2. The method according to claim 1, wherein the antigens are surface antigens of B. cereus with molecular masses of 28.5 kDa, 20 kDa or the mixture thereof.

3. The method according to claim 1, wherein the antigen has a molecular mass of 28.5 kDa.

4. The method according to claim 1 which can be combined with MYP selective agar for rapid identification of B. cereus.

5. The method according to claim 1, wherein the binding reaction is determined by enzyme-linked immunosorbent assay (ELISA).

6. The method according to claim 1, wherein the binding reaction is determined by colony blot immunoassay.

7. A kit for rapid identification for B. cereus comprising antibodies against the cell surface antigens of B. cereus, and the agents and apparatus required for detection of antibody-antigen binding reaction in a test sample; wherein the antigen is selected from the group of consisting of: surface antigen of B. cereus with molecular masses of 28.5, 26.5 and 20 Kda and the mixture thereof.

8. The kit according to claim 7, wherein the antigens are surface antigens of B. cereus with molecular masses of 28.5 kDa, 20 kDa or the mixture thereof.

9. The kit according to claim 8, wherein the antigen has a molecular mass of 28.5 kDa.

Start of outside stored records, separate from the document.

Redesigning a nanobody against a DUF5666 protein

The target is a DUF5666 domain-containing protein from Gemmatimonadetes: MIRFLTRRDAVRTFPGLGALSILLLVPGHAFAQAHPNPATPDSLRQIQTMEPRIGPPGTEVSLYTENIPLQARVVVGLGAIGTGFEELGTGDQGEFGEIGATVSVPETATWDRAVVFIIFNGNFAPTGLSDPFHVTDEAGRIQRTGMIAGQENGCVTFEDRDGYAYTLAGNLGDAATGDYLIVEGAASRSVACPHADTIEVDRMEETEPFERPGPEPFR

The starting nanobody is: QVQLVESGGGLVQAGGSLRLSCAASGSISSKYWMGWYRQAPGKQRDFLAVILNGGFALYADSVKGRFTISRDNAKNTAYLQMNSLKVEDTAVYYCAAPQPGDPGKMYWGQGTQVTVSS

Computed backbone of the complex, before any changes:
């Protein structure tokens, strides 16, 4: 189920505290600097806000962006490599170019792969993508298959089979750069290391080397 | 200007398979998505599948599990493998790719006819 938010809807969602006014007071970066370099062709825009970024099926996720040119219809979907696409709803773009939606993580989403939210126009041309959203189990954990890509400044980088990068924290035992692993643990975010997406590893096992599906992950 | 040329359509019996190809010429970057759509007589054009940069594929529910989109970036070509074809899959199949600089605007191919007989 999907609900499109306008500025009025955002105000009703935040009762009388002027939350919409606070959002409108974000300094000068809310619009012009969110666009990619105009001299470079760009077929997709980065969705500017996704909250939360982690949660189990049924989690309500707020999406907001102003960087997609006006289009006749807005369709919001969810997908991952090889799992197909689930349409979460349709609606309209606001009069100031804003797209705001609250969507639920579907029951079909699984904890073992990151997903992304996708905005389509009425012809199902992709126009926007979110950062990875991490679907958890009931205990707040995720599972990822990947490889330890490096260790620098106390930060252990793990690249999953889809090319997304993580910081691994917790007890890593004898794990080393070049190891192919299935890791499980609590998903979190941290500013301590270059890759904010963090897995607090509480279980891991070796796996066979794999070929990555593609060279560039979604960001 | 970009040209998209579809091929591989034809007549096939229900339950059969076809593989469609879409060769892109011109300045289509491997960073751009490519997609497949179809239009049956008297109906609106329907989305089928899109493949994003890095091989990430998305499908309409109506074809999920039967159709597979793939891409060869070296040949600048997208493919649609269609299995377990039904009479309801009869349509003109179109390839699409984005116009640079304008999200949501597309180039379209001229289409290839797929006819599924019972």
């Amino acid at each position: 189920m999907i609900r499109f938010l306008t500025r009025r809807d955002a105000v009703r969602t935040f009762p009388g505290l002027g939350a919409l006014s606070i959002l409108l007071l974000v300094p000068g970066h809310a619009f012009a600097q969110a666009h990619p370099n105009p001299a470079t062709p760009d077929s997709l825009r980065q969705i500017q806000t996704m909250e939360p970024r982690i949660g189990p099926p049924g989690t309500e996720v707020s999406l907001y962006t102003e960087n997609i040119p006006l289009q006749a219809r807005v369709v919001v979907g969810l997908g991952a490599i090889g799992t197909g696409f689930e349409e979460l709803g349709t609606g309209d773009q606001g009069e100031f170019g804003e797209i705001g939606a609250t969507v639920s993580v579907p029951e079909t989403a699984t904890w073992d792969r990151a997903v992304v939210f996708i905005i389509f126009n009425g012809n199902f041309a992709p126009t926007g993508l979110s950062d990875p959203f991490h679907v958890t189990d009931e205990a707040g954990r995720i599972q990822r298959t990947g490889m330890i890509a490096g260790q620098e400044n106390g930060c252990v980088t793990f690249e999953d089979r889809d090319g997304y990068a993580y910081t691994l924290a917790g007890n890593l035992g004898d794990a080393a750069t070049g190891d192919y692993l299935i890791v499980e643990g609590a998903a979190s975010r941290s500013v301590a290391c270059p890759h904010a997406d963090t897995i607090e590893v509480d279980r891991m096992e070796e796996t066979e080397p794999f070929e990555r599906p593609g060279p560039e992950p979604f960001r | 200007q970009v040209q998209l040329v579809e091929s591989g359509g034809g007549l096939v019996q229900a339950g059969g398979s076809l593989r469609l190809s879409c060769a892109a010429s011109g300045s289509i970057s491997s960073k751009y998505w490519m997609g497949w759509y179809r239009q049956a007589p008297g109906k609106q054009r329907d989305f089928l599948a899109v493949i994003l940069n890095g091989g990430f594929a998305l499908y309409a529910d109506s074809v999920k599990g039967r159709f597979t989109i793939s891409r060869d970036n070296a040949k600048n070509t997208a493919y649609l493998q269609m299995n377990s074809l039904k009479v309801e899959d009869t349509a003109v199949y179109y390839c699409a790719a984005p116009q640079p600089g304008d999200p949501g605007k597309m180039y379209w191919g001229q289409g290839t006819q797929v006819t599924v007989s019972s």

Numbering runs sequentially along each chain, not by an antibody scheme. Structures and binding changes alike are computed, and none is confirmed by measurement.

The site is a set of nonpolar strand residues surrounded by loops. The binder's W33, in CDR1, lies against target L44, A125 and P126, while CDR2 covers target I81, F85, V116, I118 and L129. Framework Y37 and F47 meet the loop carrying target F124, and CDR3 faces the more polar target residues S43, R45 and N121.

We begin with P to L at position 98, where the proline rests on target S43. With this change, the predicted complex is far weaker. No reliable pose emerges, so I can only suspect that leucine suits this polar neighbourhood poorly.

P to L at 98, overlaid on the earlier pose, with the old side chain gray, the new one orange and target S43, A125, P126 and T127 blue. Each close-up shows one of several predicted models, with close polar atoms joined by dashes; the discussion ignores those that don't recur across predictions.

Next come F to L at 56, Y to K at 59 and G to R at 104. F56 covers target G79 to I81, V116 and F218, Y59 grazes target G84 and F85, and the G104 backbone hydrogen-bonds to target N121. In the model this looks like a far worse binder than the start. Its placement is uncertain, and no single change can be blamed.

10. The kit according to claim 7 which can be combined with MYP selective agar for rapid identification of B. cereus.

11. The kit according to claim 7, wherein the binding reaction reagents and apparatus are used for by enzyme-linked immunosorbent assay (ELISA).

12. The method according to claim 1, wherein the binding reaction is carried out by the reagents and apparatus used for colony blot immunoassay.